P5-9 Citation Builders, Inc., builds office buildings and single-family homes. The office buildings are constructed under contract with reputable buyers. The homes are constructed in developments ranging from 10–20 homes and are typically sold during construction or soon after. To secure the home upon completion, buyers must pay a deposit of 10% of the price of the home with the remaining balance due upon completion of the house and transfer of title. Failure to pay the full amount results in forfeiture of the down payment. Occasionally, homes remain unsold for as long as three months after construction. In these situations, sales price reductions are used to promote the sale.

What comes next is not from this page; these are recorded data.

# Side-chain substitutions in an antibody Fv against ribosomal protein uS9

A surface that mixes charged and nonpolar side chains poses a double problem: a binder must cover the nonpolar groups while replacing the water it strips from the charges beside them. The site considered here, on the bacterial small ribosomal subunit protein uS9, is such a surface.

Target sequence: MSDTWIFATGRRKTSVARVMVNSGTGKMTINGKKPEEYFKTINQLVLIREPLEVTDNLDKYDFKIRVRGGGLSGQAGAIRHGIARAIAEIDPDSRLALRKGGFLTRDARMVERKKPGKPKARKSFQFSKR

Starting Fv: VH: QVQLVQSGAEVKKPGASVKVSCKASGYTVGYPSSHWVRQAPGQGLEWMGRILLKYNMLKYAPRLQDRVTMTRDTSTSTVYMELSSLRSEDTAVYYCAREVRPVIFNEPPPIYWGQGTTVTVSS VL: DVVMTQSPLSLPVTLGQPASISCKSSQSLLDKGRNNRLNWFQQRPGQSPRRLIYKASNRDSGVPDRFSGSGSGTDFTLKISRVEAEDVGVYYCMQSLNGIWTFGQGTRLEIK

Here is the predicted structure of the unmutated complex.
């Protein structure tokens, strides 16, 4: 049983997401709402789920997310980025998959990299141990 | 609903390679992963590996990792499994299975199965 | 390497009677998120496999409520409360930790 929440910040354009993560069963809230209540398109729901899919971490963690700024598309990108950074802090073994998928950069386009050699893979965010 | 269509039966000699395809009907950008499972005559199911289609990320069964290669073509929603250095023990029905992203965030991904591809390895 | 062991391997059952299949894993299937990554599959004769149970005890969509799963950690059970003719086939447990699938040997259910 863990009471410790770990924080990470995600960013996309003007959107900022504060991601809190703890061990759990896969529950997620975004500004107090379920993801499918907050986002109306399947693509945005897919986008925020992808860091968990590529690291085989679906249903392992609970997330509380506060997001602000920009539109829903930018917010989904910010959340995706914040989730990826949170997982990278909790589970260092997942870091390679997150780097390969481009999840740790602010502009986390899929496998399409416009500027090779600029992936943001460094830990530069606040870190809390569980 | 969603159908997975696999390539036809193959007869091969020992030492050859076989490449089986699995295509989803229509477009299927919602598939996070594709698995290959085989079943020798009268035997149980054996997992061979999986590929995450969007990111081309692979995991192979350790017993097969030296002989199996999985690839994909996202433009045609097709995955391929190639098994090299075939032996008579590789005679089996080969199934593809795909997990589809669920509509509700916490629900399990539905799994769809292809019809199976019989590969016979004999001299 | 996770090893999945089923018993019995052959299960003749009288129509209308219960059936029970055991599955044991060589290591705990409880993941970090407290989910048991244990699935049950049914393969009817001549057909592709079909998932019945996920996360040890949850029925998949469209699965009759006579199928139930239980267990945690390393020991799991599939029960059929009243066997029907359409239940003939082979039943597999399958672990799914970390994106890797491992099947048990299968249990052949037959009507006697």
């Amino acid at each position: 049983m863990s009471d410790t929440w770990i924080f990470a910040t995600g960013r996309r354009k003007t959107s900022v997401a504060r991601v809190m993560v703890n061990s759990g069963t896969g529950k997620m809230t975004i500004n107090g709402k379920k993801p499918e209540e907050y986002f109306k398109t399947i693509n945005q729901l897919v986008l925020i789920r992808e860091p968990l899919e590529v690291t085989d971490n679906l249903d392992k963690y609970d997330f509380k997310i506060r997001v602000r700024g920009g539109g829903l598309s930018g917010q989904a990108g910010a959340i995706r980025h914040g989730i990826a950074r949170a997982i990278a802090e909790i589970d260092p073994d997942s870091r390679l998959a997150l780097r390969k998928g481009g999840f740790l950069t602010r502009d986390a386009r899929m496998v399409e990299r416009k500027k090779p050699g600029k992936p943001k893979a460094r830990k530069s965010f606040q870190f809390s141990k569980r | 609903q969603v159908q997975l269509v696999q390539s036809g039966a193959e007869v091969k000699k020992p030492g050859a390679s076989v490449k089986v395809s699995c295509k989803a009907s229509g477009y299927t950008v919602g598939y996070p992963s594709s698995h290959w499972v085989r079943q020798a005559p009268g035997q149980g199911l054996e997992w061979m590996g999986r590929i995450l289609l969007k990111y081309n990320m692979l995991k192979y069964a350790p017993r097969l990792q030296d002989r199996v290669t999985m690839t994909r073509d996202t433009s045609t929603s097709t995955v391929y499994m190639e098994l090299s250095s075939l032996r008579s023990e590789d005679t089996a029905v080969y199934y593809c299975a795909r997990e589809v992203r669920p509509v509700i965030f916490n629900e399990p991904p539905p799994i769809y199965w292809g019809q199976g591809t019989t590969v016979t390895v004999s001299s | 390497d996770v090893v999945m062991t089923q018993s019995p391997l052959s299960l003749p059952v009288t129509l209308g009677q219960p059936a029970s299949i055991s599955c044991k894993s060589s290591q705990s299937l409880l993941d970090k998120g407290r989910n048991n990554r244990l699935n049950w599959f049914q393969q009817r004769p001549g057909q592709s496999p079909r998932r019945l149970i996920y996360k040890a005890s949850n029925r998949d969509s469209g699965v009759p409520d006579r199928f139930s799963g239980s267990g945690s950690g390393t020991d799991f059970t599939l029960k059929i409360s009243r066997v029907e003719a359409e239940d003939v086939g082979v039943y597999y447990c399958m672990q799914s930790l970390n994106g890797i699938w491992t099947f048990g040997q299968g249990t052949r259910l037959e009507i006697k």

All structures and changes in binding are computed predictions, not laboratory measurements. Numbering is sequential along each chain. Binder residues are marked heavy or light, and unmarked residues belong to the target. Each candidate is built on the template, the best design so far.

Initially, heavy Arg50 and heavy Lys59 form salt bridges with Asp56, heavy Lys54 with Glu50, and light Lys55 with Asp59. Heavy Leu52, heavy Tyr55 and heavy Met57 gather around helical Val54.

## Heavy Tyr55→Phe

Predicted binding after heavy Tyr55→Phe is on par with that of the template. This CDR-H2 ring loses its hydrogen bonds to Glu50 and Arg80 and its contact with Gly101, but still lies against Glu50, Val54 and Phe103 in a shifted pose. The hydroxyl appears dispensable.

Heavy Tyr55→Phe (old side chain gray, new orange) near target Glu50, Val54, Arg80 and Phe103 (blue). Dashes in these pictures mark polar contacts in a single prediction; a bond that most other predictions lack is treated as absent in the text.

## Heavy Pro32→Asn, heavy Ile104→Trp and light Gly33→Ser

During 2011, Citation began construction of an office building for Altamont Corporation. The total contract price is $20 million. Costs incurred, estimated costs to complete at year-end, billings, and cash collections for the life of the contract are as follows:
2011 2012 2013 Costs incurred during the year $4,000,000 $9,500,000 $4,500,000 Estimated costs to complete as of year-end 12,000,000 4,500,000 – Billing during the year 2,000,000 10,000,000 8,000,000 cash collections during the year 1,800,000 8,600,000 9,600,000
Also during 2011, Citation began a development consisting of 12 identical homes. Citation estimated that each home will sell for $600,000, but individual sales prices are negotiated with buyers. Deposits were received for eight of the homes, three of which were completed during 2011 and paid for in full for $600,000 each by the buyers. The completed homes cost $450,000 each to construct. The construction costs incurred during 2011 for the nine uncompleted homes totaled $2,700,000.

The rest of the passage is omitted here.